What this task involves: For every entry, reproduce the wording exactly and omit any image it holds.

Input data:
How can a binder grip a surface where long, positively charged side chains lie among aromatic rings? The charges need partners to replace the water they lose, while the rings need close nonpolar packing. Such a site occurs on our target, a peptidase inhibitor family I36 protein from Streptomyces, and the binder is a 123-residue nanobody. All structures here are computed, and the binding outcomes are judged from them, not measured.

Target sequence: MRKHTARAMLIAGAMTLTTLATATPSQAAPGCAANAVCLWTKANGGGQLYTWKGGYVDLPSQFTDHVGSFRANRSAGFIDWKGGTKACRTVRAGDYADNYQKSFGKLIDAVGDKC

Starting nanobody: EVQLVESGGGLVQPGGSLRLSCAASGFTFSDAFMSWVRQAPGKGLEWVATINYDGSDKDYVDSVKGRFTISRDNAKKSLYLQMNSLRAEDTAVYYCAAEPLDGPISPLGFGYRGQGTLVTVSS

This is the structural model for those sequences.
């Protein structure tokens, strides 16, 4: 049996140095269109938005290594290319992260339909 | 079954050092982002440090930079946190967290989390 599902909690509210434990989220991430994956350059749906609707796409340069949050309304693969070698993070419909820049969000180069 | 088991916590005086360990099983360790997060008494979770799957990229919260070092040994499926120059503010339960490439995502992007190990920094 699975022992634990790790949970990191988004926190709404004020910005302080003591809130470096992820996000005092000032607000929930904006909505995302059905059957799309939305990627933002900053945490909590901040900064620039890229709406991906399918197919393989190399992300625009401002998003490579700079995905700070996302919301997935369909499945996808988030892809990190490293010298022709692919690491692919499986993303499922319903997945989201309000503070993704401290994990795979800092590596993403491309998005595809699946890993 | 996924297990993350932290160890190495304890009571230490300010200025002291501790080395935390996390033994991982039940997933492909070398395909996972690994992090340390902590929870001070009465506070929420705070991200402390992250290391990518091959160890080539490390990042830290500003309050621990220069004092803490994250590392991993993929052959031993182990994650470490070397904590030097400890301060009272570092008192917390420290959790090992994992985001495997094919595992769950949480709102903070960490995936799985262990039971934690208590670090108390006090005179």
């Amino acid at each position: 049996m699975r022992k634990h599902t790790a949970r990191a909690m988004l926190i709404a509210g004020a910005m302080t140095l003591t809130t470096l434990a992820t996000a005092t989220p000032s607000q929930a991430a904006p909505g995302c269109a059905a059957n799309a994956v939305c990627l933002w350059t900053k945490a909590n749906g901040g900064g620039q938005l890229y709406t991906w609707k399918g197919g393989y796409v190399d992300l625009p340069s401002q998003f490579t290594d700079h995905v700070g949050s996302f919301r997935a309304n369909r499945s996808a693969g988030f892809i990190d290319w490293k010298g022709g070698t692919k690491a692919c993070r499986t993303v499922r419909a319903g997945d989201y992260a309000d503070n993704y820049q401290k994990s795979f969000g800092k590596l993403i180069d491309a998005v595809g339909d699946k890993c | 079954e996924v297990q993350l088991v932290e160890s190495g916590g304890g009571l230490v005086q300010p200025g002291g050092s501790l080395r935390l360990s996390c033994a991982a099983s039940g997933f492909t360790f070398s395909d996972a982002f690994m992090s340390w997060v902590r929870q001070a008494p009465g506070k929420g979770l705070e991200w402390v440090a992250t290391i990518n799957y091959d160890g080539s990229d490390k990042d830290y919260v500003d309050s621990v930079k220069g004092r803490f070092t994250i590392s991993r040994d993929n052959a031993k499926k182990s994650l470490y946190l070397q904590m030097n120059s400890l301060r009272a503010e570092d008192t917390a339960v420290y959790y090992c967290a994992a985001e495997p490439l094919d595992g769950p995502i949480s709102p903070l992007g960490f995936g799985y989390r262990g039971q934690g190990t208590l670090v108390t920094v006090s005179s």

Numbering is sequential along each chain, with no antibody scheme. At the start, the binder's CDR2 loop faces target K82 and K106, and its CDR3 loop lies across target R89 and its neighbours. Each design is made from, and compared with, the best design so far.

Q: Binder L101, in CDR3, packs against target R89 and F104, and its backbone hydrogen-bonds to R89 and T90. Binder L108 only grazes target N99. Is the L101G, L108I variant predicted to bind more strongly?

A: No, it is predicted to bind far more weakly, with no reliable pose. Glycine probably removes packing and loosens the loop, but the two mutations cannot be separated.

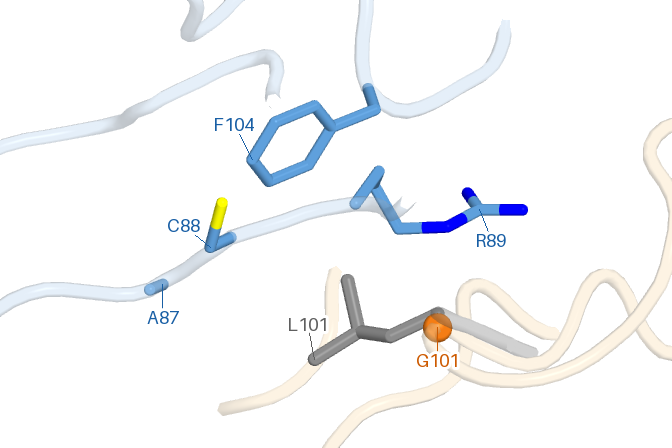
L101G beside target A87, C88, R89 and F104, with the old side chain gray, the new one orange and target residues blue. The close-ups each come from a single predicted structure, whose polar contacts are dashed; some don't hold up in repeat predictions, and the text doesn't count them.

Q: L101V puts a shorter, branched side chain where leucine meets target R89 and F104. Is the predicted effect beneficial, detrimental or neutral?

Worked solution:
How can a binder grip a surface where long, positively charged side chains lie among aromatic rings? The charges need partners to replace the water they lose, while the rings need close nonpolar packing. Such a site occurs on our target, a peptidase inhibitor family I36 protein from Streptomyces, and the binder is a 123-residue nanobody. All structures here are computed, and the binding outcomes are judged from them, not measured.

Target sequence: MRKHTARAMLIAGAMTLTTLATATPSQAAPGCAANAVCLWTKANGGGQLYTWKGGYVDLPSQFTDHVGSFRANRSAGFIDWKGGTKACRTVRAGDYADNYQKSFGKLIDAVGDKC

Starting nanobody: EVQLVESGGGLVQPGGSLRLSCAASGFTFSDAFMSWVRQAPGKGLEWVATINYDGSDKDYVDSVKGRFTISRDNAKKSLYLQMNSLRAEDTAVYYCAAEPLDGPISPLGFGYRGQGTLVTVSS

This is the structural model for those sequences.
């Protein structure tokens, strides 16, 4: 049996140095269109938005290594290319992260339909 | 079954050092982002440090930079946190967290989390 599902909690509210434990989220991430994956350059749906609707796409340069949050309304693969070698993070419909820049969000180069 | 088991916590005086360990099983360790997060008494979770799957990229919260070092040994499926120059503010339960490439995502992007190990920094 699975022992634990790790949970990191988004926190709404004020910005302080003591809130470096992820996000005092000032607000929930904006909505995302059905059957799309939305990627933002900053945490909590901040900064620039890229709406991906399918197919393989190399992300625009401002998003490579700079995905700070996302919301997935369909499945996808988030892809990190490293010298022709692919690491692919499986993303499922319903997945989201309000503070993704401290994990795979800092590596993403491309998005595809699946890993 | 996924297990993350932290160890190495304890009571230490300010200025002291501790080395935390996390033994991982039940997933492909070398395909996972690994992090340390902590929870001070009465506070929420705070991200402390992250290391990518091959160890080539490390990042830290500003309050621990220069004092803490994250590392991993993929052959031993182990994650470490070397904590030097400890301060009272570092008192917390420290959790090992994992985001495997094919595992769950949480709102903070960490995936799985262990039971934690208590670090108390006090005179």
């Amino acid at each position: 049996m699975r022992k634990h599902t790790a949970r990191a909690m988004l926190i709404a509210g004020a910005m302080t140095l003591t809130t470096l434990a992820t996000a005092t989220p000032s607000q929930a991430a904006p909505g995302c269109a059905a059957n799309a994956v939305c990627l933002w350059t900053k945490a909590n749906g901040g900064g620039q938005l890229y709406t991906w609707k399918g197919g393989y796409v190399d992300l625009p340069s401002q998003f490579t290594d700079h995905v700070g949050s996302f919301r997935a309304n369909r499945s996808a693969g988030f892809i990190d290319w490293k010298g022709g070698t692919k690491a692919c993070r499986t993303v499922r419909a319903g997945d989201y992260a309000d503070n993704y820049q401290k994990s795979f969000g800092k590596l993403i180069d491309a998005v595809g339909d699946k890993c | 079954e996924v297990q993350l088991v932290e160890s190495g916590g304890g009571l230490v005086q300010p200025g002291g050092s501790l080395r935390l360990s996390c033994a991982a099983s039940g997933f492909t360790f070398s395909d996972a982002f690994m992090s340390w997060v902590r929870q001070a008494p009465g506070k929420g979770l705070e991200w402390v440090a992250t290391i990518n799957y091959d160890g080539s990229d490390k990042d830290y919260v500003d309050s621990v930079k220069g004092r803490f070092t994250i590392s991993r040994d993929n052959a031993k499926k182990s994650l470490y946190l070397q904590m030097n120059s400890l301060r009272a503010e570092d008192t917390a339960v420290y959790y090992c967290a994992a985001e495997p490439l094919d595992g769950p995502i949480s709102p903070l992007g960490f995936g799985y989390r262990g039971q934690g190990t208590l670090v108390t920094v006090s005179s």

Numbering is sequential along each chain, with no antibody scheme. At the start, the binder's CDR2 loop faces target K82 and K106, and its CDR3 loop lies across target R89 and its neighbours. Each design is made from, and compared with, the best design so far.

Q: Binder L101, in CDR3, packs against target R89 and F104, and its backbone hydrogen-bonds to R89 and T90. Binder L108 only grazes target N99. Is the L101G, L108I variant predicted to bind more strongly?

A: No, it is predicted to bind far more weakly, with no reliable pose. Glycine probably removes packing and loosens the loop, but the two mutations cannot be separated.

L101G beside target A87, C88, R89 and F104, with the old side chain gray, the new one orange and target residues blue. The close-ups each come from a single predicted structure, whose polar contacts are dashed; some don't hold up in repeat predictions, and the text doesn't count them.

Q: L101V puts a shorter, branched side chain where leucine meets target R89 and F104. Is the predicted effect beneficial, detrimental or neutral?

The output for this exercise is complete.